Les refus des éditeurs, ne pas se faire prendre au sérieux, douter de soi, et écrire, et recommencer, sans aucune garantie de succès… De la foi et de la persévérance à l’état pur, autant pour Julie, Julia que moi.
La constance à tout prix
Quand Julie débute son blogue, elle se donne un échéancier : cuisiner les 524 recettes du livre The Art of french cooking de Julia Childs en 365 jours.
Pour moi, toute la valeur du film se concentre dans cet objectif précis et quantifiable. Cuisiner et écrire tous les jours, peu importe son humeur, pour rester motivée, mais surtout parce que la régularité est ce qui séduit les lecteurs qui suivent religieusement son aventure.
La clé de la réussite pour Julie Powell a donc été de partager son quotidien pour faire partie du quotidien de ses lecteurs, qui en retour ont donné une valeur à sa voix, se traduisant en succès professionnel.
À ce moment précis de ma vie, où le pessimisme me ronge face à la publication de mon livre sur le désencombrement holistique et que je n’ai aucune certitude qu’écrire des articles de blogue « m’amènera quelque part » professionnellement, j’avais besoin d’entendre ce message.
Même quand elle est fatiguée, même quand elle a peur, avec Julie qui pleure, qui s’effondre, qui doit recommencer trois fois la même recette, mais qui la termine, et qui écrit une publication sur son blogue, coûte que coûte, juste parce qu’elle a pris un engagement envers elle-même.
Moi, moi et moi
Une autre leçon importante à tirer de ce film est véhiculée par le mari de Julie qui lui dit qu’elle est devenue égocentrique depuis qu’elle a commencé son blogue.

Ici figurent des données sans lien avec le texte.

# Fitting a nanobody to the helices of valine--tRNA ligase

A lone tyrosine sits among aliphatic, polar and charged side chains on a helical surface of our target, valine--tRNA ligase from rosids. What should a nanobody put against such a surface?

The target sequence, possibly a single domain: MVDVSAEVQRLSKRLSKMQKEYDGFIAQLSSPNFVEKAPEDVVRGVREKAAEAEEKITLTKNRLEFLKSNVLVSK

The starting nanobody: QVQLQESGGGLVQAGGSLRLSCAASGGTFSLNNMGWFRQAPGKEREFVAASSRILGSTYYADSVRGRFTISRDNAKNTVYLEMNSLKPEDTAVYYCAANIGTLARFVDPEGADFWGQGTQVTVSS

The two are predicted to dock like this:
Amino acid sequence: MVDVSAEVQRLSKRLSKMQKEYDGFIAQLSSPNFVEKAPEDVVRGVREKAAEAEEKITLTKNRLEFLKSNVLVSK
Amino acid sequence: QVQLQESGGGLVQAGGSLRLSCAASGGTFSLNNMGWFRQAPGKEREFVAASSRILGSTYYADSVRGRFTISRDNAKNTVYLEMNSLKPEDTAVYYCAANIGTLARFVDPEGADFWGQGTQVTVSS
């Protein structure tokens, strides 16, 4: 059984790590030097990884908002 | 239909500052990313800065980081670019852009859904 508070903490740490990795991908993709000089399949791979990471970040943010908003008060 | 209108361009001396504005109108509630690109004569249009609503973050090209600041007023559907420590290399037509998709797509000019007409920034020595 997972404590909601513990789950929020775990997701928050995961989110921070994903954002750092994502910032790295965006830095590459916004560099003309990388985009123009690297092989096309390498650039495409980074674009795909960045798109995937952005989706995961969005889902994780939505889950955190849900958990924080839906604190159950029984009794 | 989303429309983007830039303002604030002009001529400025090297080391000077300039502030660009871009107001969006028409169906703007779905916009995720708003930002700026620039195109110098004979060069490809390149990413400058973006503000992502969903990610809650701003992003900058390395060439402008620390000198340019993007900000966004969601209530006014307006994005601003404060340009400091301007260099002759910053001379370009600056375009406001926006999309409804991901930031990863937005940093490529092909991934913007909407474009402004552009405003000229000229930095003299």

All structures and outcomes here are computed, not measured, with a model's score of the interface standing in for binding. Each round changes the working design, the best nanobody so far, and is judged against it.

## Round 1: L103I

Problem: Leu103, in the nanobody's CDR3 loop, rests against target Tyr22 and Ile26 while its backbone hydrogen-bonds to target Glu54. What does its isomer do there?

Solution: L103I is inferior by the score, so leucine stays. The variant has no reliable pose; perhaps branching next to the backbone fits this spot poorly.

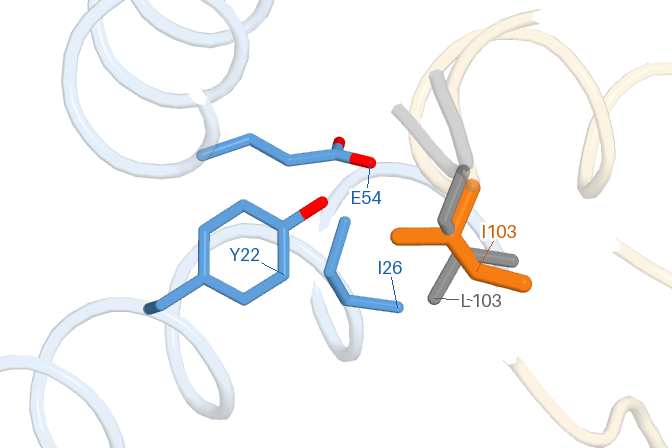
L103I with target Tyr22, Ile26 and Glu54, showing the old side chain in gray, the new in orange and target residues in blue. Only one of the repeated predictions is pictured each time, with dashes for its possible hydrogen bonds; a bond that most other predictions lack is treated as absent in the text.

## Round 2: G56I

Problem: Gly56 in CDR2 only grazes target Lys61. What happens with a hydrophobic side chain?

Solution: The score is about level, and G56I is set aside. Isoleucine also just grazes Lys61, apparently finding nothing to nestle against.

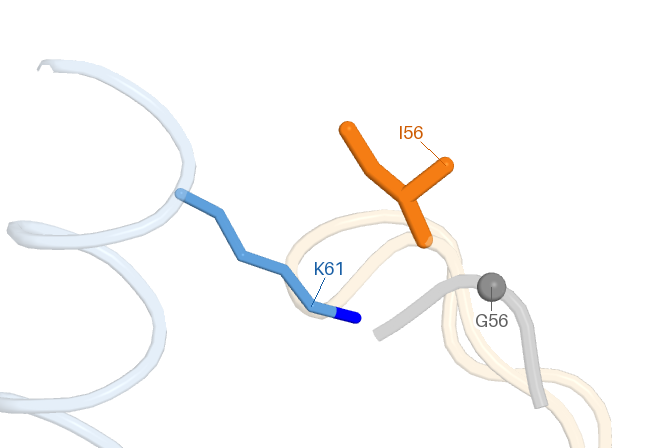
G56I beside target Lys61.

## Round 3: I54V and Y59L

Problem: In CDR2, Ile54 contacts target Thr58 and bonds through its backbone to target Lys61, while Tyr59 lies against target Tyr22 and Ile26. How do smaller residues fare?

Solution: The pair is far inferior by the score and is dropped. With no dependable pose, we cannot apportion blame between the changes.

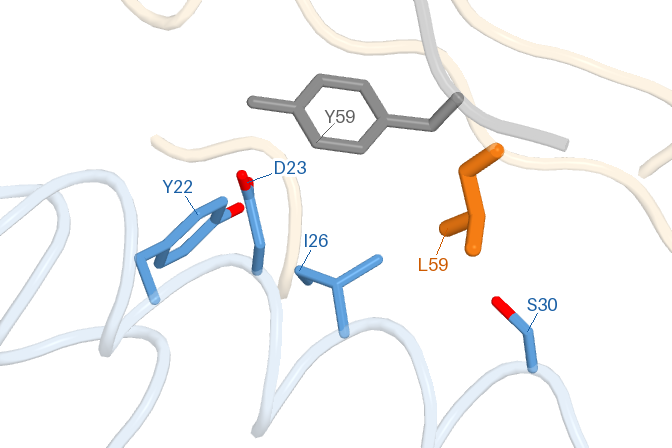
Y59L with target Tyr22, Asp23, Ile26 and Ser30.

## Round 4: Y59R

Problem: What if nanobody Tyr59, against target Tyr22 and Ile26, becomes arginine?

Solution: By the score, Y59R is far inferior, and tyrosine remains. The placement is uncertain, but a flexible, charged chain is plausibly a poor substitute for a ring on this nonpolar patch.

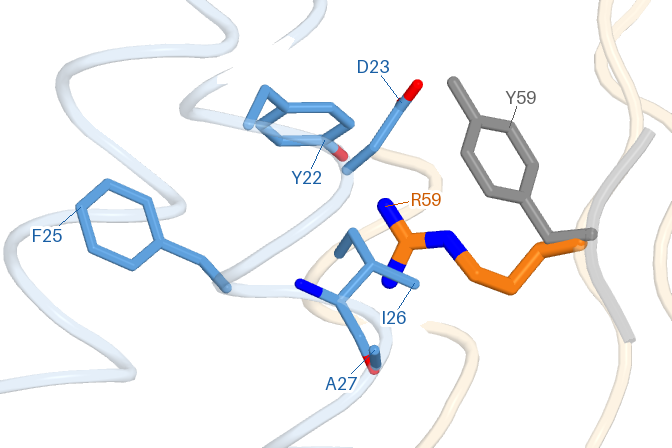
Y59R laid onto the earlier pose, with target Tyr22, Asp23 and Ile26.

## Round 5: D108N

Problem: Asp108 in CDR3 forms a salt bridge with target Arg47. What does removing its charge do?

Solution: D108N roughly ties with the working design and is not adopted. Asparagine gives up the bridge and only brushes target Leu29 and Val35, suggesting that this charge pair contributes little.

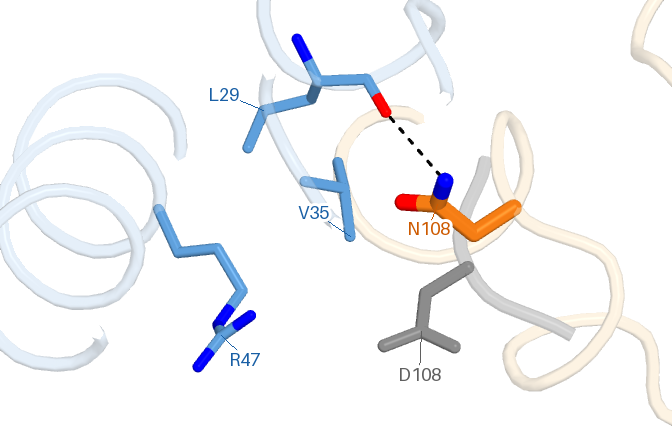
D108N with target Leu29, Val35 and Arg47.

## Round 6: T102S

C’est vrai, à force de parler de soi et de ses expériences tous les jours, ça peut monter à la tête. La façon que j’essaie de déjouer cela est en évitant de parler de moi pour parler de moi, c’est-à-dire qu’il faut que mes propos inspirent ou aient une valeur quelconque pour mes lecteurs : une leçon de vie, une prise de conscience, une réflexion.
Toutefois, la vérité est que j’écris simplement parce que ça me fait du bien, et qu’au lieu d’écrire mes pensées dans un journal intime, j’ai envie de les partager avec vous.

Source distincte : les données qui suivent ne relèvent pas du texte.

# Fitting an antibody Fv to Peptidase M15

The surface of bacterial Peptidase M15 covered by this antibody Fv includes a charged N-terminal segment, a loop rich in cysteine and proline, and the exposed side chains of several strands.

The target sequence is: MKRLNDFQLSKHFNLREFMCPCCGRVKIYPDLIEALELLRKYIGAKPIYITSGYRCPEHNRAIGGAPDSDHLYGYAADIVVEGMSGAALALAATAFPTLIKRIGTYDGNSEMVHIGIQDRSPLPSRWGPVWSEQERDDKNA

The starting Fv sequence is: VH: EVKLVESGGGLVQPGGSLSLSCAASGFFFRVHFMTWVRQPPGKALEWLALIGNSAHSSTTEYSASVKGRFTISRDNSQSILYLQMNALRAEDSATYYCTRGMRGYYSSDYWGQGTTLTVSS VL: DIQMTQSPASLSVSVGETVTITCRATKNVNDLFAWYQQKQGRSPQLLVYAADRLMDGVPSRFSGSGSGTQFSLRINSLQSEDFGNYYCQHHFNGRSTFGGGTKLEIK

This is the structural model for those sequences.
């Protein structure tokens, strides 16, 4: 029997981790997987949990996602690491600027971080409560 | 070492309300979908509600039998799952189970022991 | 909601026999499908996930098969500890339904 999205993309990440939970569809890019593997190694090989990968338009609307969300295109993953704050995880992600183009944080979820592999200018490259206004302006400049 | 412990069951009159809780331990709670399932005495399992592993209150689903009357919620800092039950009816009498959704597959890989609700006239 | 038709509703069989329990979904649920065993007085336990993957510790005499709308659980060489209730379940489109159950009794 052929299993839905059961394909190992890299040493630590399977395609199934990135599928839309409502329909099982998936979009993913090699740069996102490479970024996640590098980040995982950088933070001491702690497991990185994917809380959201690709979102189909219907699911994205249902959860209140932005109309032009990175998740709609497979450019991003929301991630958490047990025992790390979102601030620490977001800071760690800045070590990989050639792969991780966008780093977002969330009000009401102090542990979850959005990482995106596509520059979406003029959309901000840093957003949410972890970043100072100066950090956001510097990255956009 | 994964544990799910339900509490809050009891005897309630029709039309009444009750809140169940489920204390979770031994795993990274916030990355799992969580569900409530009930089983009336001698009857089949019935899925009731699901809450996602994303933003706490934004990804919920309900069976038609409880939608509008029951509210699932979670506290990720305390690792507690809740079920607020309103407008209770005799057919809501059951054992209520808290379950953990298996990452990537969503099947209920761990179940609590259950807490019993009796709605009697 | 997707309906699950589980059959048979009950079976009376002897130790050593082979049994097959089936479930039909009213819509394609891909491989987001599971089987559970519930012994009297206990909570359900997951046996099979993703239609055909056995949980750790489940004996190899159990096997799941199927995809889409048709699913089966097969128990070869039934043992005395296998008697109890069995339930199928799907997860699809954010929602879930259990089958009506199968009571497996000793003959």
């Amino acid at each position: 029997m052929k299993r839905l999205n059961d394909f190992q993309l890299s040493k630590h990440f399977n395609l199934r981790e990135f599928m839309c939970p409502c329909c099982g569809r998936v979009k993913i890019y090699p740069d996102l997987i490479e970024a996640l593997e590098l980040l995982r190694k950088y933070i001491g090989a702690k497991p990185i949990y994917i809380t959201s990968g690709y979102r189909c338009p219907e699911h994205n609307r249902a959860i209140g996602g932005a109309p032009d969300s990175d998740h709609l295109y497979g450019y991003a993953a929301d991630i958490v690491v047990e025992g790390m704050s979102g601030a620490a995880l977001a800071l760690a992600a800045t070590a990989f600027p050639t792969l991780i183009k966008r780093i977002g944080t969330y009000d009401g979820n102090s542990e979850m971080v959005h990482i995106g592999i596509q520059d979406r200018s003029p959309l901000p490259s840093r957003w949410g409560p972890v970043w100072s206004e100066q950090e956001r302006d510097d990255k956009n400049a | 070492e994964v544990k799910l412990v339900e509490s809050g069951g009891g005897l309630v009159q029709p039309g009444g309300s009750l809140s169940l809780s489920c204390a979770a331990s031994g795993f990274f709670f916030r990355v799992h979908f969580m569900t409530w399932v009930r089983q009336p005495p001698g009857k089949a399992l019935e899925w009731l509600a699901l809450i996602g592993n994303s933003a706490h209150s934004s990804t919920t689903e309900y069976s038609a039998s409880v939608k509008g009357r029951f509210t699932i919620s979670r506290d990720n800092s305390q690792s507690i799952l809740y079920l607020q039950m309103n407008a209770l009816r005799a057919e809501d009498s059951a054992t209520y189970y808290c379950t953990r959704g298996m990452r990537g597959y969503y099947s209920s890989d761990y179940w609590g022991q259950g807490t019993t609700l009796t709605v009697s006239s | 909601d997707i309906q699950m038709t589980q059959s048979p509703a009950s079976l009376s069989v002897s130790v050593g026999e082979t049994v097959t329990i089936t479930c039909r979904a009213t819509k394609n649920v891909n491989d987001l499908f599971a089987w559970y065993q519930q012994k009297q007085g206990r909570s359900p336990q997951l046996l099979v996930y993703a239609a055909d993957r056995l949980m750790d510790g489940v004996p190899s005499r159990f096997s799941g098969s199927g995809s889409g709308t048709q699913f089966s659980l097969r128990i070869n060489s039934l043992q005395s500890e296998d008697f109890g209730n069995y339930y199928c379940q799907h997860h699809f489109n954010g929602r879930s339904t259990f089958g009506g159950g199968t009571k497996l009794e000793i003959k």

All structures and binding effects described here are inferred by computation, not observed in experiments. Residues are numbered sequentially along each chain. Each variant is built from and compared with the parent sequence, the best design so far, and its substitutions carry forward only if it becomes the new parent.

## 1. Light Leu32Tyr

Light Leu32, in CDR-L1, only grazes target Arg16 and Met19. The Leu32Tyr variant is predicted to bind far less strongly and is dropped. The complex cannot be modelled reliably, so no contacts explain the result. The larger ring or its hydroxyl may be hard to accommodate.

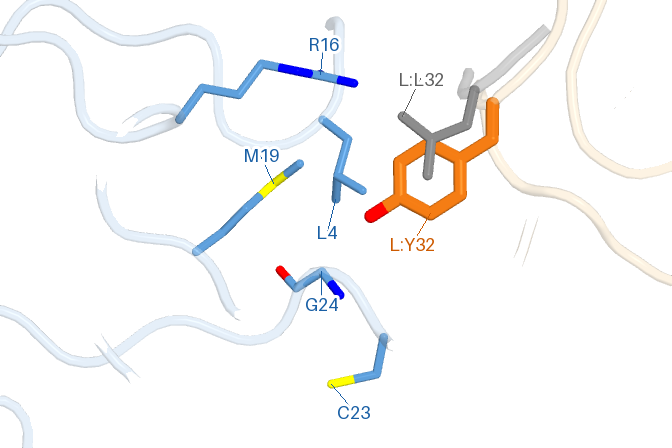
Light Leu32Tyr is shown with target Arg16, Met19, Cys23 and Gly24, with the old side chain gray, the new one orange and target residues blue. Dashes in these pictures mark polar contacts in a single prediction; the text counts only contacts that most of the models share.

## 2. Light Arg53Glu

Avez-vous vous aussi une routine d’écriture ? Quels types de textes écrivez-vous ? Un journal ? Des poèmes ?
Chaque fois que j’ai besoin d’un temps pour moi je rajoute une case “Psy” dans ma tout-doux liste et j’écris ce que j’ai dans la tête. Et t’as raison, ça fait du bien. Quant à la “valeur”, c’est très subjectif et une fois que tes mots sont publiés, ils ne t’appartiennent plus.